/---
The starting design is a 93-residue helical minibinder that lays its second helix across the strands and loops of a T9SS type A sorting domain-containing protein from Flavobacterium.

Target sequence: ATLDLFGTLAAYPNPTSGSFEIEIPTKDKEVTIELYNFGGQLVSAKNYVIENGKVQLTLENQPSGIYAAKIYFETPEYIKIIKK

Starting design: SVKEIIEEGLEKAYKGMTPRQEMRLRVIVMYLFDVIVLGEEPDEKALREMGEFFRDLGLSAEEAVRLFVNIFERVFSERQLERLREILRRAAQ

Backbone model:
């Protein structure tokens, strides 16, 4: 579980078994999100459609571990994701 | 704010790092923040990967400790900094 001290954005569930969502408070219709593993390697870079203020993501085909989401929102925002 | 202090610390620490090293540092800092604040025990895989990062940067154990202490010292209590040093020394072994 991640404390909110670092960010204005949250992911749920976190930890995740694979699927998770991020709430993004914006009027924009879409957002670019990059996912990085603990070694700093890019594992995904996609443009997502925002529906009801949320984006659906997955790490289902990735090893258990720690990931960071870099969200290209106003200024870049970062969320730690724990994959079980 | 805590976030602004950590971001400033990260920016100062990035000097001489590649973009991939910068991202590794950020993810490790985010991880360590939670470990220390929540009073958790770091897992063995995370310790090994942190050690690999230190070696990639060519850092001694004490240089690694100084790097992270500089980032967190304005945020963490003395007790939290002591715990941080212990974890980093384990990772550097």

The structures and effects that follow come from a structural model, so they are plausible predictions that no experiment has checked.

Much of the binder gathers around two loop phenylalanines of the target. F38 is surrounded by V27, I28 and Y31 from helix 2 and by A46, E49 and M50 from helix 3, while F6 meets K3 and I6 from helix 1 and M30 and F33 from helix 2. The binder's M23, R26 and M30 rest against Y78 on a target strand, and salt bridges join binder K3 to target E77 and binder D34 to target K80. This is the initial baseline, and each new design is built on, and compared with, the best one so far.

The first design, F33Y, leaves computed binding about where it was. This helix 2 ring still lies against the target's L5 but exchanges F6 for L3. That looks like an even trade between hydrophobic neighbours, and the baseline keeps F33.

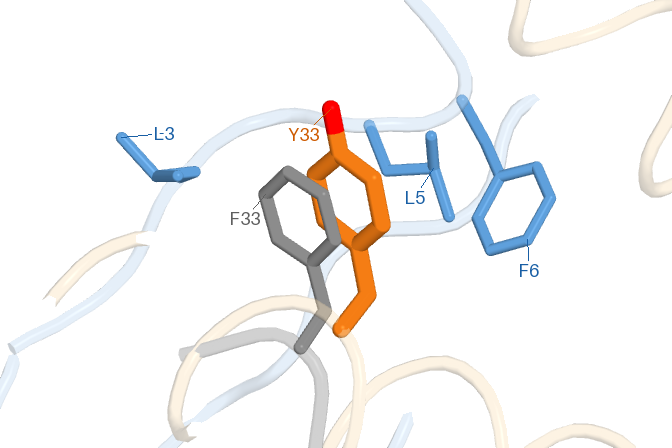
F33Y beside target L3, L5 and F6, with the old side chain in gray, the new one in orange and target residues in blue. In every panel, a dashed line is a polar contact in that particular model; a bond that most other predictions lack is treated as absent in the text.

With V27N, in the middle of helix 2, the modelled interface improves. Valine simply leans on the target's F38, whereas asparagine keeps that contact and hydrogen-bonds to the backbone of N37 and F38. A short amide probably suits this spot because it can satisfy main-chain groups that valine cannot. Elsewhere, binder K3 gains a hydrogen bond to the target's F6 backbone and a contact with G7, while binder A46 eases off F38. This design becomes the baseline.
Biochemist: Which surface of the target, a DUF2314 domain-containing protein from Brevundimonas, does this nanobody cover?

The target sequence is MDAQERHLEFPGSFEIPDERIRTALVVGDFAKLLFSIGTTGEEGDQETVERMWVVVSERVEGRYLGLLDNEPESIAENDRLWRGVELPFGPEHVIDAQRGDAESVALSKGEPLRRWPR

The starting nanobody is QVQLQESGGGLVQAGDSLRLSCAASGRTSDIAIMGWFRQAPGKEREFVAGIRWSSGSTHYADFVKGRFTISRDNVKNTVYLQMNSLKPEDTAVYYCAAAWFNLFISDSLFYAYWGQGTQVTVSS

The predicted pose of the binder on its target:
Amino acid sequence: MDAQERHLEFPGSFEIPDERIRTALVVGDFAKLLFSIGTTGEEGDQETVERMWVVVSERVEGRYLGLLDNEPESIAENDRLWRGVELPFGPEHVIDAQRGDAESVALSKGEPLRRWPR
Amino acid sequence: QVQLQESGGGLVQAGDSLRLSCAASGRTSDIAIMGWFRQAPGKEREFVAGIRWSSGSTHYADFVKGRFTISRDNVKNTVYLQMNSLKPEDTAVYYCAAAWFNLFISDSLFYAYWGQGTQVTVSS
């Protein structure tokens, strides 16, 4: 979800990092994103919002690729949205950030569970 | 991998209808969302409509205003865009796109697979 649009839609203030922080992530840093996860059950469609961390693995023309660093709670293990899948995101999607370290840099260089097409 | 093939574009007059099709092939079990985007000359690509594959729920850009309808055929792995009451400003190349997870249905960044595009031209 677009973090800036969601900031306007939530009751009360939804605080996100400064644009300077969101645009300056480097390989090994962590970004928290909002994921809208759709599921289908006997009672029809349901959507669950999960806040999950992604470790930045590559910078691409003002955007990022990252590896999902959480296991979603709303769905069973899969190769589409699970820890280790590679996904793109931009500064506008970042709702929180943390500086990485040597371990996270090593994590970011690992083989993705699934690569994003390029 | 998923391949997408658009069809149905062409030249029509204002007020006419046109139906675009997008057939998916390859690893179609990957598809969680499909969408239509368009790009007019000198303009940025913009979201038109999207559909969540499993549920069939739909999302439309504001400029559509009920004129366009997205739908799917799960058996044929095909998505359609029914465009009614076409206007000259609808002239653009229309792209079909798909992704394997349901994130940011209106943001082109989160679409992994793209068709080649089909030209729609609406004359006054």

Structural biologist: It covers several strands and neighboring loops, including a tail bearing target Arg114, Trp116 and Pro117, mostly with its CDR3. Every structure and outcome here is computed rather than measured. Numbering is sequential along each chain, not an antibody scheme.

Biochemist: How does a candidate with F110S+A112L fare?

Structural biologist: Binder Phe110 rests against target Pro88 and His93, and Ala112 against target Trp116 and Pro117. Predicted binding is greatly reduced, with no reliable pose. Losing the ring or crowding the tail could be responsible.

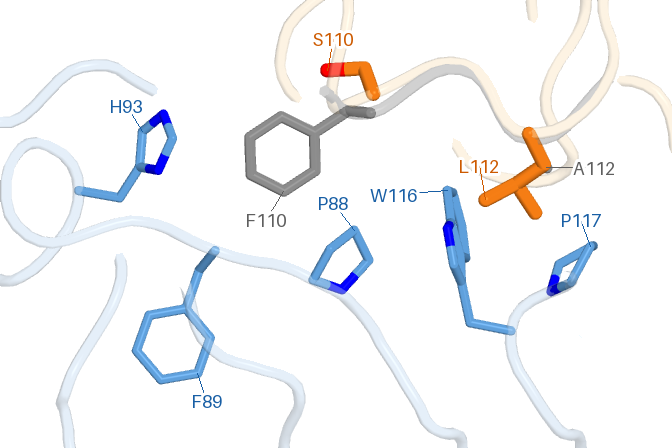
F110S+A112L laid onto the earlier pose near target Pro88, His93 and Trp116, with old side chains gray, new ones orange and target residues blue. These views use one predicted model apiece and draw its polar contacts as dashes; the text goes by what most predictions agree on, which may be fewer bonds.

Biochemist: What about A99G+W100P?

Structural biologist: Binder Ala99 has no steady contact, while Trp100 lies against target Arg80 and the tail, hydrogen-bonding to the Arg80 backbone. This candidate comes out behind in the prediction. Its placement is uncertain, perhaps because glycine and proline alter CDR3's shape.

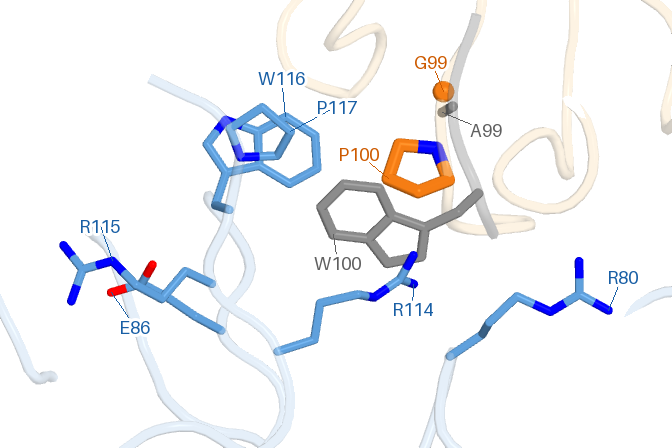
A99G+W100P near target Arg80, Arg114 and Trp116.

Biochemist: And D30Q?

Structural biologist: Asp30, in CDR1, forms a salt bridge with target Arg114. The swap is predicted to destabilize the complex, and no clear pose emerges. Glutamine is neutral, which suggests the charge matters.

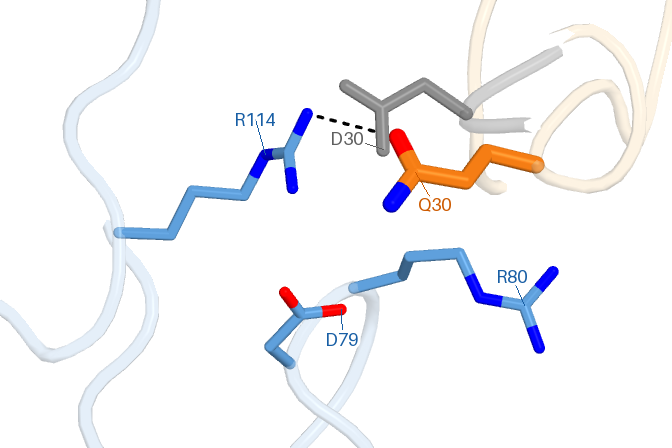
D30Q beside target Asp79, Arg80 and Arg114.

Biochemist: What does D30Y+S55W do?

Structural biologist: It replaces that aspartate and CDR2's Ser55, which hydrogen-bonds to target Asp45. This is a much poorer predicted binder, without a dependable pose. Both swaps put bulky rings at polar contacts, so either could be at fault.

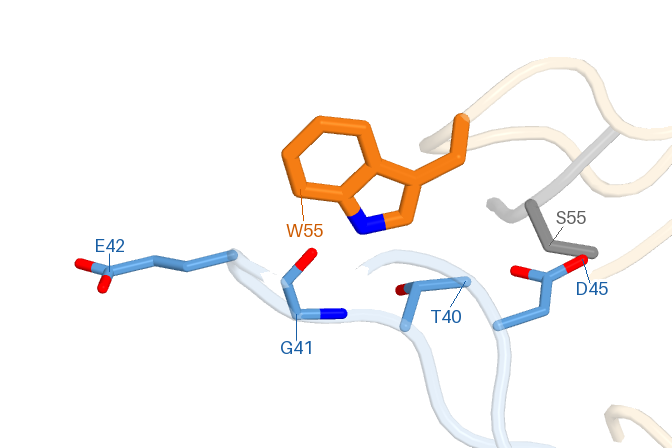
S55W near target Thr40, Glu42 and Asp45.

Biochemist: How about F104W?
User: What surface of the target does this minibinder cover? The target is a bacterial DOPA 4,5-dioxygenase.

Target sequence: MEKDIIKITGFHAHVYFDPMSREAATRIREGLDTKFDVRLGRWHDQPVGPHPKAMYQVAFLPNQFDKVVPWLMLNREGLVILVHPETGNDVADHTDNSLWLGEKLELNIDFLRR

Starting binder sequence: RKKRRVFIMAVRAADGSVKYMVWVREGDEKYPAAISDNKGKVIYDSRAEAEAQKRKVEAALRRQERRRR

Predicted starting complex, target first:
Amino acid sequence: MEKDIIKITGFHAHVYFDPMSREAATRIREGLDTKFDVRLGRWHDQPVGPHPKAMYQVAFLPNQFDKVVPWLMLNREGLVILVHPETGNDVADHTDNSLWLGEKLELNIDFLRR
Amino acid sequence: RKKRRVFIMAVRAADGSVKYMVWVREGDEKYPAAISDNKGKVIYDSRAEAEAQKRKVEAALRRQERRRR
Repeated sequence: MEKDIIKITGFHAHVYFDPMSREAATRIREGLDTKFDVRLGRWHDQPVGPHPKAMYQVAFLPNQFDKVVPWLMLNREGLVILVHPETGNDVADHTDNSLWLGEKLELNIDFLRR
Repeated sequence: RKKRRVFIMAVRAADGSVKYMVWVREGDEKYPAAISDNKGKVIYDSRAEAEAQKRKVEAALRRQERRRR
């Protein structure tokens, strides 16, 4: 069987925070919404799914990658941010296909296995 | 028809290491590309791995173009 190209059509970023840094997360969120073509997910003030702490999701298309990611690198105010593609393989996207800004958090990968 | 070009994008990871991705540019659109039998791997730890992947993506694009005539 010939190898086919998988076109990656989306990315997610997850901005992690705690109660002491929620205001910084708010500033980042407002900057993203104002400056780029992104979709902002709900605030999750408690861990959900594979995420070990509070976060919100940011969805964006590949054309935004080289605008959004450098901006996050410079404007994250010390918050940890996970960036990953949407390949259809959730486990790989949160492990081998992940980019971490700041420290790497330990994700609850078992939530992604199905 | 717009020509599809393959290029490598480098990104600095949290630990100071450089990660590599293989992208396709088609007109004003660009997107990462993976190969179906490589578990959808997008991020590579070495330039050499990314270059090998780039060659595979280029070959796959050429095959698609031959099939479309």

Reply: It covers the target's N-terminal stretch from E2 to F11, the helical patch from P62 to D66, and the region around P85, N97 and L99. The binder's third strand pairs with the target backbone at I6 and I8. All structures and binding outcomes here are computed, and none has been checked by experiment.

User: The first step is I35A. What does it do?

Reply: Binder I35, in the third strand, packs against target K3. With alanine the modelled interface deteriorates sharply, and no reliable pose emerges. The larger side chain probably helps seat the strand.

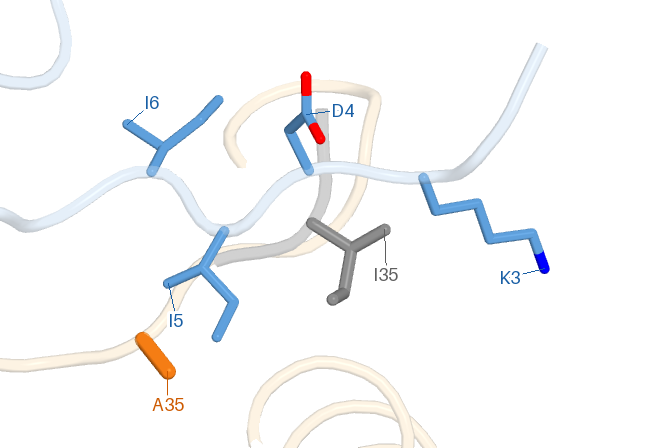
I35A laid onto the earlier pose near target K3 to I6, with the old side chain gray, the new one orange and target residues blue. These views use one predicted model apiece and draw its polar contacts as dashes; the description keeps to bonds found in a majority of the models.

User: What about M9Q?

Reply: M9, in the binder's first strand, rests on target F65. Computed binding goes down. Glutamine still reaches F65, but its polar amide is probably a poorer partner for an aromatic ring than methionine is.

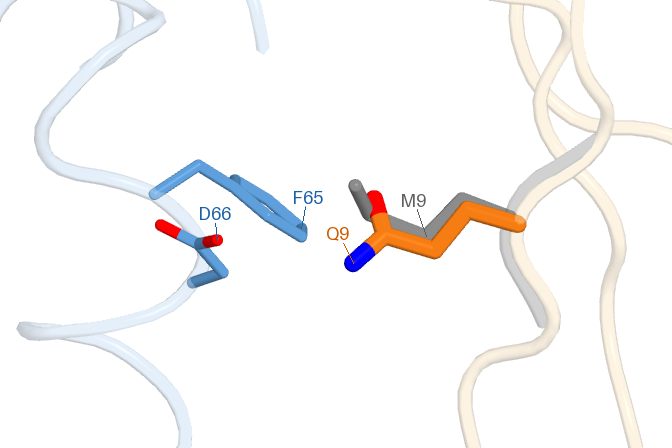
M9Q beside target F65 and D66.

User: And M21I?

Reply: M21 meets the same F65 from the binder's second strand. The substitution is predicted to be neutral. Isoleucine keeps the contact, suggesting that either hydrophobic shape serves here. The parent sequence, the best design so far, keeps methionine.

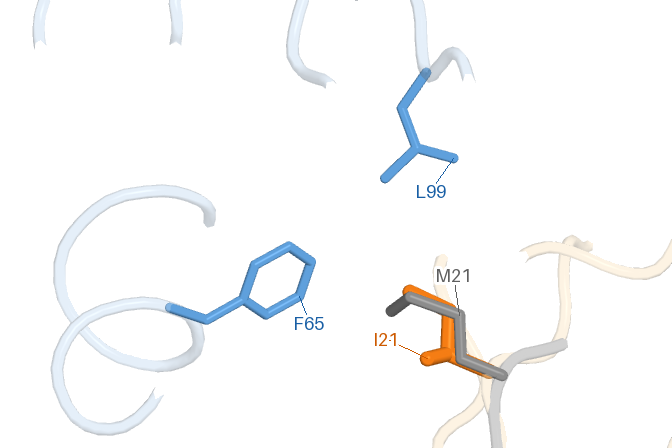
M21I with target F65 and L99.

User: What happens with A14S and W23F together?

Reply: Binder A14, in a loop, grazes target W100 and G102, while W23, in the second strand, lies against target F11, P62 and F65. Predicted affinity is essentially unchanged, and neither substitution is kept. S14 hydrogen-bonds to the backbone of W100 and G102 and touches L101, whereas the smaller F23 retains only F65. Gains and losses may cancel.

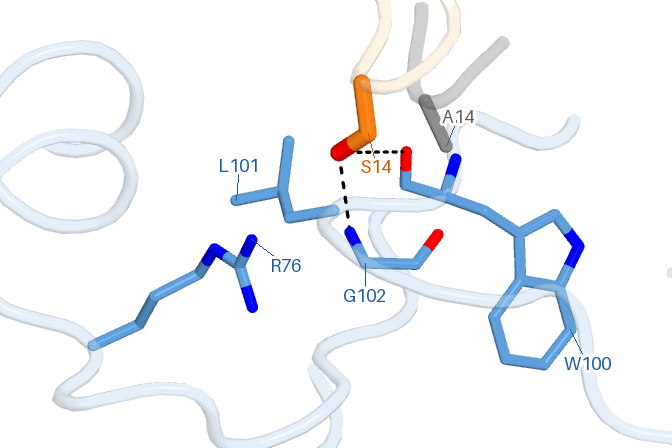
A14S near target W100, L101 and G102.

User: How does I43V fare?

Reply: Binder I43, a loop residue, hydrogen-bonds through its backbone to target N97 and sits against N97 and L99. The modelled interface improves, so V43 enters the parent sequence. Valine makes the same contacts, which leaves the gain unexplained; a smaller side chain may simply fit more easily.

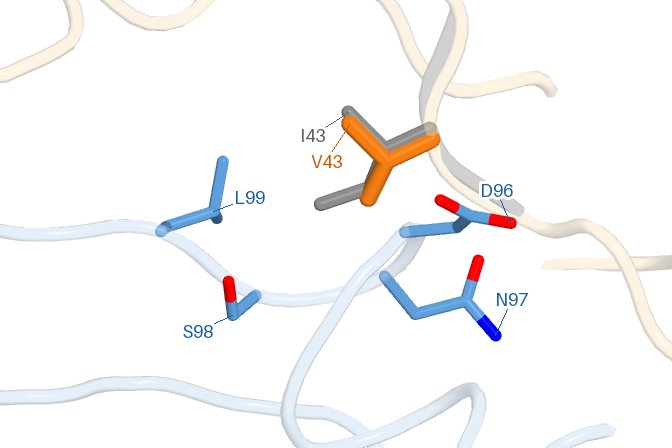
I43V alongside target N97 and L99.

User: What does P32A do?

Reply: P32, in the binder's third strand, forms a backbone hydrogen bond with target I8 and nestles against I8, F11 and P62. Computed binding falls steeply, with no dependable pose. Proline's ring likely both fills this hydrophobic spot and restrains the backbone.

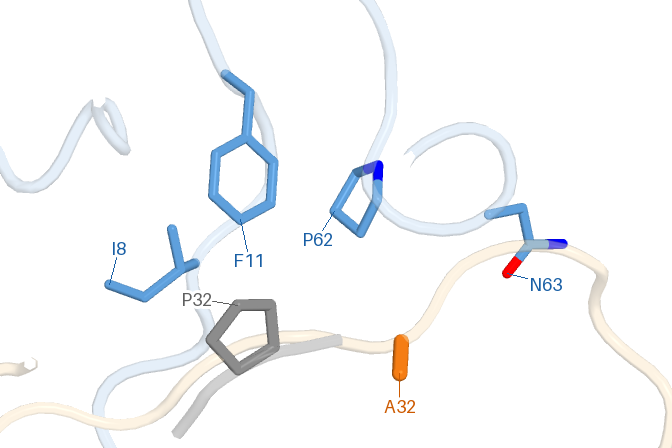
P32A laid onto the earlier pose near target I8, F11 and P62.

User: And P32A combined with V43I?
\---
Read the data above. Pull out each line in which the string "best" appears.

• **RESPONSE FOR THIS EXERCISE**
Much of the binder gathers around two loop phenylalanines of the target. F38 is surrounded by V27, I28 and Y31 from helix 2 and by A46, E49 and M50 from helix 3, while F6 meets K3 and I6 from helix 1 and M30 and F33 from helix 2. The binder's M23, R26 and M30 rest against Y78 on a target strand, and salt bridges join binder K3 to target E77 and binder D34 to target K80. This is the initial baseline, and each new design is built on, and compared with, the best one so far.
Reply: M21 meets the same F65 from the binder's second strand. The substitution is predicted to be neutral. Isoleucine keeps the contact, suggesting that either hydrophobic shape serves here. The parent sequence, the best design so far, keeps methionine.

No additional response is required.